Record set
====
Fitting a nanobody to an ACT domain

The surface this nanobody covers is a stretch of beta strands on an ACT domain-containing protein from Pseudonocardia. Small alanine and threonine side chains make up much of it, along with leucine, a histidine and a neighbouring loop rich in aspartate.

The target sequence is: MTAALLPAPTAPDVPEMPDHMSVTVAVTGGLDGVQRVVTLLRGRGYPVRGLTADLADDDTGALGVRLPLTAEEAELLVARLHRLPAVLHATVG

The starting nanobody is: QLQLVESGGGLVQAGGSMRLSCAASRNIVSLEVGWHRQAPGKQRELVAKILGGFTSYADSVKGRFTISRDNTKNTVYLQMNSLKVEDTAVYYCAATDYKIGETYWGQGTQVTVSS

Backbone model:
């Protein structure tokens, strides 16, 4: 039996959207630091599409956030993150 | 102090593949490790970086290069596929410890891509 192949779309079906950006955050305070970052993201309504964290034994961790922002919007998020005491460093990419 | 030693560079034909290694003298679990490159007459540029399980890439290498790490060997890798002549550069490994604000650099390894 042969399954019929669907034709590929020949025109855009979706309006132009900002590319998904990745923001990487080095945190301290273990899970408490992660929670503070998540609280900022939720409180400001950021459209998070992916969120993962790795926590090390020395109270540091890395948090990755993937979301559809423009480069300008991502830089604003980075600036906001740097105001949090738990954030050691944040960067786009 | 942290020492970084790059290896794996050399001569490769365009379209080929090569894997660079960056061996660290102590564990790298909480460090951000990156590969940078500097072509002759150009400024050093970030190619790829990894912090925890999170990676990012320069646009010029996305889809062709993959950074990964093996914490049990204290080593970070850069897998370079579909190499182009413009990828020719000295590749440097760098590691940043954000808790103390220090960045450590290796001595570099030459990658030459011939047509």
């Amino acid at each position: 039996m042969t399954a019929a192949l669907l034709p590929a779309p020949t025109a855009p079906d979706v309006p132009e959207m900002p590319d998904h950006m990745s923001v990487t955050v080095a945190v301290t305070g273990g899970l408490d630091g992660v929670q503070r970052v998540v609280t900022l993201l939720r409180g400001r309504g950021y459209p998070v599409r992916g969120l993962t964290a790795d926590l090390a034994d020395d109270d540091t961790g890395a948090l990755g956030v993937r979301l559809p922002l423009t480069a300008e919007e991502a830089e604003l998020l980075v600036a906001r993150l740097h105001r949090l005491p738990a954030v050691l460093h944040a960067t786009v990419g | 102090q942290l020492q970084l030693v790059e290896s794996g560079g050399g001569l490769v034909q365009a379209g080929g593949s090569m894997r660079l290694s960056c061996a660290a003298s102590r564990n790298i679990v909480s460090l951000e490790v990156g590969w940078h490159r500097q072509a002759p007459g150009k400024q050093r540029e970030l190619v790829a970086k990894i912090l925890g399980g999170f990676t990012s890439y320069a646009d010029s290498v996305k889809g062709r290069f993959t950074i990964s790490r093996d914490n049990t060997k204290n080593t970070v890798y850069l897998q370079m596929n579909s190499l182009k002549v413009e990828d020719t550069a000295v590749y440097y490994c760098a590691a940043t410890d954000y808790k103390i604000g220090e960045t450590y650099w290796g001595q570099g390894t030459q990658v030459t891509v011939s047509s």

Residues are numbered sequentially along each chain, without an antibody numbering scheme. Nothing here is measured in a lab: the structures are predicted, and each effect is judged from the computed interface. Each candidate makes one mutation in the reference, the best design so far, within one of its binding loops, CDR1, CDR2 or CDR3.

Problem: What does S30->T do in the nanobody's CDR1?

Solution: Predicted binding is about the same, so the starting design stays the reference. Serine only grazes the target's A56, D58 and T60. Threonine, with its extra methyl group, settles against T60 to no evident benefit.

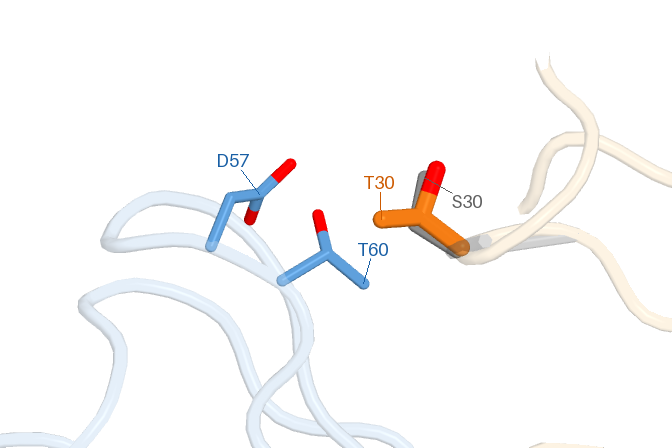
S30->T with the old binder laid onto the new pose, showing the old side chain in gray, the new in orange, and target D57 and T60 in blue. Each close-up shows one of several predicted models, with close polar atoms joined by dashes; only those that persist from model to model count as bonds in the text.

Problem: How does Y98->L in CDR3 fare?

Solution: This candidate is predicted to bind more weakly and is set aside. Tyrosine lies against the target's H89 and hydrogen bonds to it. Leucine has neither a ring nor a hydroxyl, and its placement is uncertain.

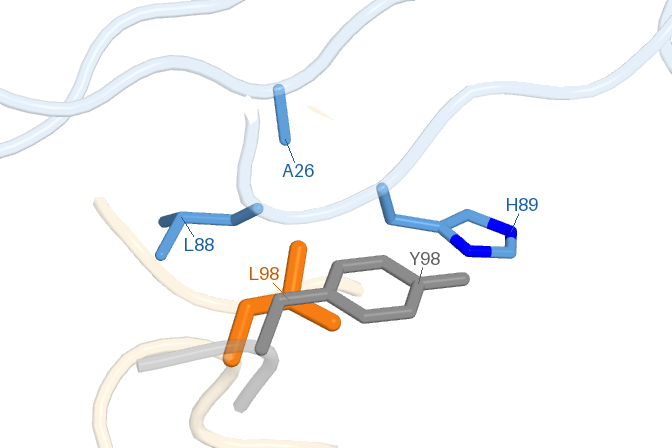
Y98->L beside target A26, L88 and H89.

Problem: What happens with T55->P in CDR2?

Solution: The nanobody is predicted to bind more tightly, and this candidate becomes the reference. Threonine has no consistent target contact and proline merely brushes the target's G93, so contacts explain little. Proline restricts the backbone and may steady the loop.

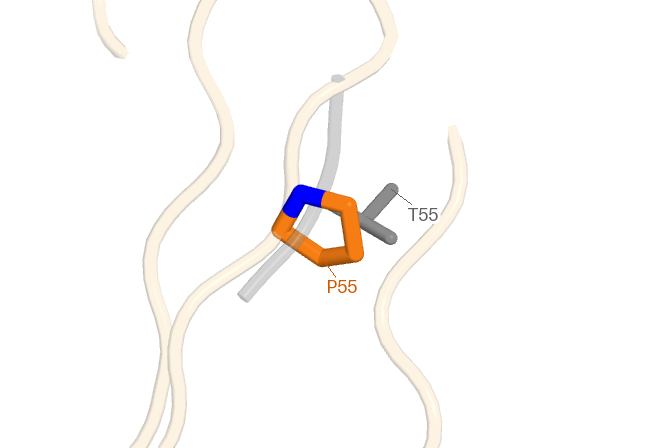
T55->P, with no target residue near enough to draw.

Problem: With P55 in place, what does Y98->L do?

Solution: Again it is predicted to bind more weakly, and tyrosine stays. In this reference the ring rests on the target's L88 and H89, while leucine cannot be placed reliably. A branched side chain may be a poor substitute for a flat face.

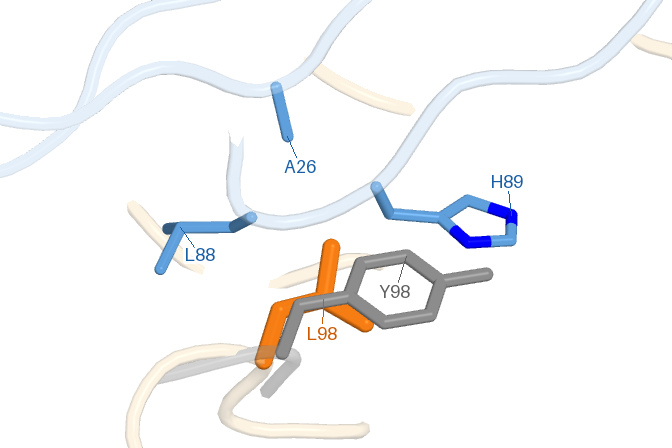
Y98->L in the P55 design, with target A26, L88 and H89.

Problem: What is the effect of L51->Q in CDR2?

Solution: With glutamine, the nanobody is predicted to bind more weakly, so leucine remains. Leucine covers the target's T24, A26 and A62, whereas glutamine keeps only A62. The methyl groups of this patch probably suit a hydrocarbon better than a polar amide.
====
Work to complete
Your output should be the lines above from the one that contains "Problem: What happens with T55->P in CDR2?" through the one that contains "Problem: What is", word for word, with pictures left out.

Problem solution
Problem: What happens with T55->P in CDR2?

Solution: The nanobody is predicted to bind more tightly, and this candidate becomes the reference. Threonine has no consistent target contact and proline merely brushes the target's G93, so contacts explain little. Proline restricts the backbone and may steady the loop.

T55->P, with no target residue near enough to draw.

Problem: With P55 in place, what does Y98->L do?

Solution: Again it is predicted to bind more weakly, and tyrosine stays. In this reference the ring rests on the target's L88 and H89, while leucine cannot be placed reliably. A branched side chain may be a poor substitute for a flat face.

Y98->L in the P55 design, with target A26, L88 and H89.

Problem: What is the effect of L51->Q in CDR2?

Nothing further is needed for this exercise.